[Extracted data entries]
[Start of section]

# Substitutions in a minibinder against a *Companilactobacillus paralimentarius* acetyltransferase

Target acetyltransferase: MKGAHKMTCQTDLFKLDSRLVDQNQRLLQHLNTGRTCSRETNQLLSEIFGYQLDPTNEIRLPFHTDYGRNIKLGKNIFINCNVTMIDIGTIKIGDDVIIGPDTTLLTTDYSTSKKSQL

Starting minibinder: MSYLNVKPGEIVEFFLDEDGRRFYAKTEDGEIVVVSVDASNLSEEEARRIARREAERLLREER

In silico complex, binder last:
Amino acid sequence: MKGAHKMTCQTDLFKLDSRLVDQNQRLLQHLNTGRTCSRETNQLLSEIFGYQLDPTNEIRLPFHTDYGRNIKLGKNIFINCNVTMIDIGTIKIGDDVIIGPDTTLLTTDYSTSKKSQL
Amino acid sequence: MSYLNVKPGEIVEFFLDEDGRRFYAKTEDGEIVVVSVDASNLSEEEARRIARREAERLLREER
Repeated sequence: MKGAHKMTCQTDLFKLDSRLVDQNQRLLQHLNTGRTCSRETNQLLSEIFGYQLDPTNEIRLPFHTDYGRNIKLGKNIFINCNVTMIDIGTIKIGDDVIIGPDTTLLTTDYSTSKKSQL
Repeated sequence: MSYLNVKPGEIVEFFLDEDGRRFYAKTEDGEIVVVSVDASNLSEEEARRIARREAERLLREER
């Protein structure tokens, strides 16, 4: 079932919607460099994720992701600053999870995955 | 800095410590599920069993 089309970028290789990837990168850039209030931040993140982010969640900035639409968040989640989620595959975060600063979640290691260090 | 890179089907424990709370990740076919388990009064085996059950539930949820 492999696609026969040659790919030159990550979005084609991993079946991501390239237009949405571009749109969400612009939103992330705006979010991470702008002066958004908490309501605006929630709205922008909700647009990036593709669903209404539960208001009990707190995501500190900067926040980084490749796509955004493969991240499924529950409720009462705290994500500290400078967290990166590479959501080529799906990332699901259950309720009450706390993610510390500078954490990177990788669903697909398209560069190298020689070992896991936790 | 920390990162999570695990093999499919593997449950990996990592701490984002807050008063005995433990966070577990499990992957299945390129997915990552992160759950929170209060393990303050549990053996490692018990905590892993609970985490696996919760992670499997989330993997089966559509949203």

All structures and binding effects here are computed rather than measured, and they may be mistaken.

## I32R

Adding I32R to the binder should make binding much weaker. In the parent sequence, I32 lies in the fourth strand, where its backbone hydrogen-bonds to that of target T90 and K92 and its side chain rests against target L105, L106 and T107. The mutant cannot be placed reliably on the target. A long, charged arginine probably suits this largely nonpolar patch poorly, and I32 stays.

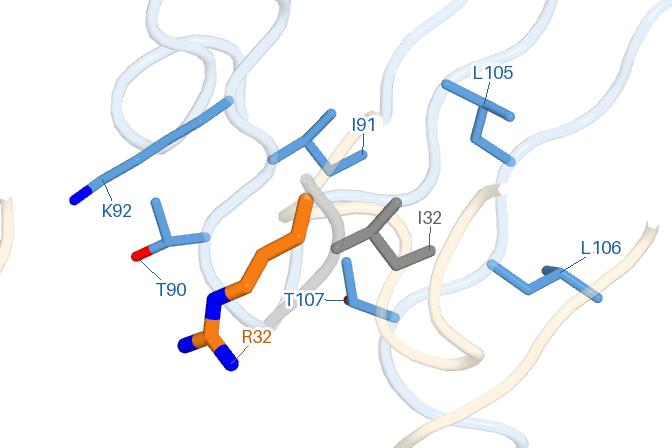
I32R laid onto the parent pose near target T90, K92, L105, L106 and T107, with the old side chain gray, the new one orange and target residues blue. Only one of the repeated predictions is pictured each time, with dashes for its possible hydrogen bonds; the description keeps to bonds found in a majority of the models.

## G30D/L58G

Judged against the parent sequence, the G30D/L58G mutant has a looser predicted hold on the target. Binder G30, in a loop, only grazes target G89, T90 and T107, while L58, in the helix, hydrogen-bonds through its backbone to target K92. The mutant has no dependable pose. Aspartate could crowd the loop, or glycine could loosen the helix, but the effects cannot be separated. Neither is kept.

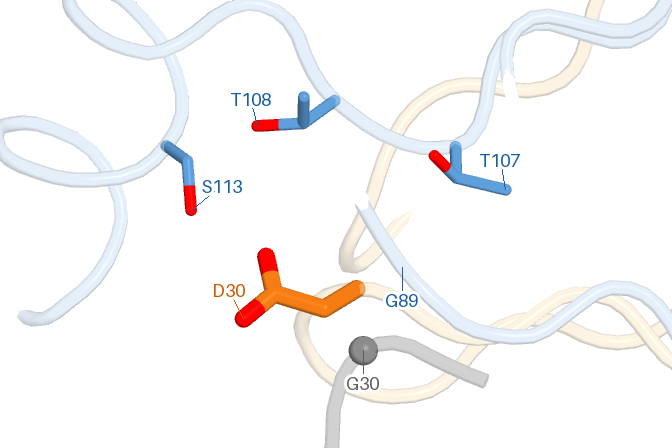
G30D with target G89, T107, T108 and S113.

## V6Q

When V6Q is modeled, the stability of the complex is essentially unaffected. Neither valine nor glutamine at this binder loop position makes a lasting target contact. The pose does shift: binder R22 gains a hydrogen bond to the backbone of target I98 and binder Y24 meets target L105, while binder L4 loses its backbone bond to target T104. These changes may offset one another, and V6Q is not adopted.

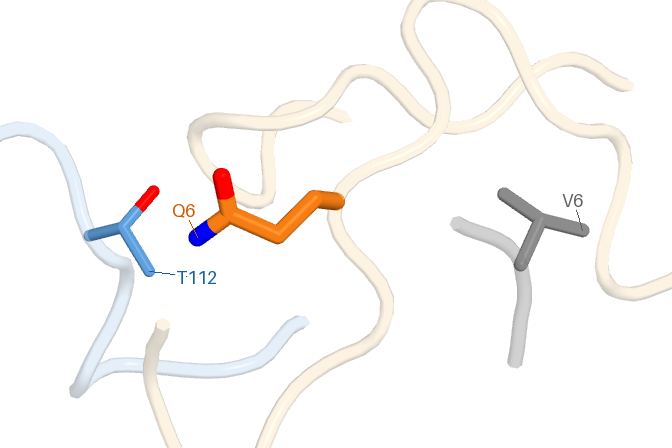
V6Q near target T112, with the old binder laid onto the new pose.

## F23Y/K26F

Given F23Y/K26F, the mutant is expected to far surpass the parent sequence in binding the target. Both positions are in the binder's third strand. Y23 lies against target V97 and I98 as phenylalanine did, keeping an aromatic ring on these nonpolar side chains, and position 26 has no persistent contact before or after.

[End of section]

EXERCISE PROMPT => With the images left out, set down every entry exactly.

THE COMPLETED TASK =>
# Substitutions in a minibinder against a *Companilactobacillus paralimentarius* acetyltransferase

Target acetyltransferase: MKGAHKMTCQTDLFKLDSRLVDQNQRLLQHLNTGRTCSRETNQLLSEIFGYQLDPTNEIRLPFHTDYGRNIKLGKNIFINCNVTMIDIGTIKIGDDVIIGPDTTLLTTDYSTSKKSQL

Starting minibinder: MSYLNVKPGEIVEFFLDEDGRRFYAKTEDGEIVVVSVDASNLSEEEARRIARREAERLLREER

In silico complex, binder last:
Amino acid sequence: MKGAHKMTCQTDLFKLDSRLVDQNQRLLQHLNTGRTCSRETNQLLSEIFGYQLDPTNEIRLPFHTDYGRNIKLGKNIFINCNVTMIDIGTIKIGDDVIIGPDTTLLTTDYSTSKKSQL
Amino acid sequence: MSYLNVKPGEIVEFFLDEDGRRFYAKTEDGEIVVVSVDASNLSEEEARRIARREAERLLREER
Repeated sequence: MKGAHKMTCQTDLFKLDSRLVDQNQRLLQHLNTGRTCSRETNQLLSEIFGYQLDPTNEIRLPFHTDYGRNIKLGKNIFINCNVTMIDIGTIKIGDDVIIGPDTTLLTTDYSTSKKSQL
Repeated sequence: MSYLNVKPGEIVEFFLDEDGRRFYAKTEDGEIVVVSVDASNLSEEEARRIARREAERLLREER
């Protein structure tokens, strides 16, 4: 079932919607460099994720992701600053999870995955 | 800095410590599920069993 089309970028290789990837990168850039209030931040993140982010969640900035639409968040989640989620595959975060600063979640290691260090 | 890179089907424990709370990740076919388990009064085996059950539930949820 492999696609026969040659790919030159990550979005084609991993079946991501390239237009949405571009749109969400612009939103992330705006979010991470702008002066958004908490309501605006929630709205922008909700647009990036593709669903209404539960208001009990707190995501500190900067926040980084490749796509955004493969991240499924529950409720009462705290994500500290400078967290990166590479959501080529799906990332699901259950309720009450706390993610510390500078954490990177990788669903697909398209560069190298020689070992896991936790 | 920390990162999570695990093999499919593997449950990996990592701490984002807050008063005995433990966070577990499990992957299945390129997915990552992160759950929170209060393990303050549990053996490692018990905590892993609970985490696996919760992670499997989330993997089966559509949203």

All structures and binding effects here are computed rather than measured, and they may be mistaken.

## I32R

Adding I32R to the binder should make binding much weaker. In the parent sequence, I32 lies in the fourth strand, where its backbone hydrogen-bonds to that of target T90 and K92 and its side chain rests against target L105, L106 and T107. The mutant cannot be placed reliably on the target. A long, charged arginine probably suits this largely nonpolar patch poorly, and I32 stays.

I32R laid onto the parent pose near target T90, K92, L105, L106 and T107, with the old side chain gray, the new one orange and target residues blue. Only one of the repeated predictions is pictured each time, with dashes for its possible hydrogen bonds; the description keeps to bonds found in a majority of the models.

## G30D/L58G

Judged against the parent sequence, the G30D/L58G mutant has a looser predicted hold on the target. Binder G30, in a loop, only grazes target G89, T90 and T107, while L58, in the helix, hydrogen-bonds through its backbone to target K92. The mutant has no dependable pose. Aspartate could crowd the loop, or glycine could loosen the helix, but the effects cannot be separated. Neither is kept.

G30D with target G89, T107, T108 and S113.

## V6Q

When V6Q is modeled, the stability of the complex is essentially unaffected. Neither valine nor glutamine at this binder loop position makes a lasting target contact. The pose does shift: binder R22 gains a hydrogen bond to the backbone of target I98 and binder Y24 meets target L105, while binder L4 loses its backbone bond to target T104. These changes may offset one another, and V6Q is not adopted.

V6Q near target T112, with the old binder laid onto the new pose.

## F23Y/K26F

Given F23Y/K26F, the mutant is expected to far surpass the parent sequence in binding the target. Both positions are in the binder's third strand. Y23 lies against target V97 and I98 as phenylalanine did, keeping an aromatic ring on these nonpolar side chains, and position 26 has no persistent contact before or after.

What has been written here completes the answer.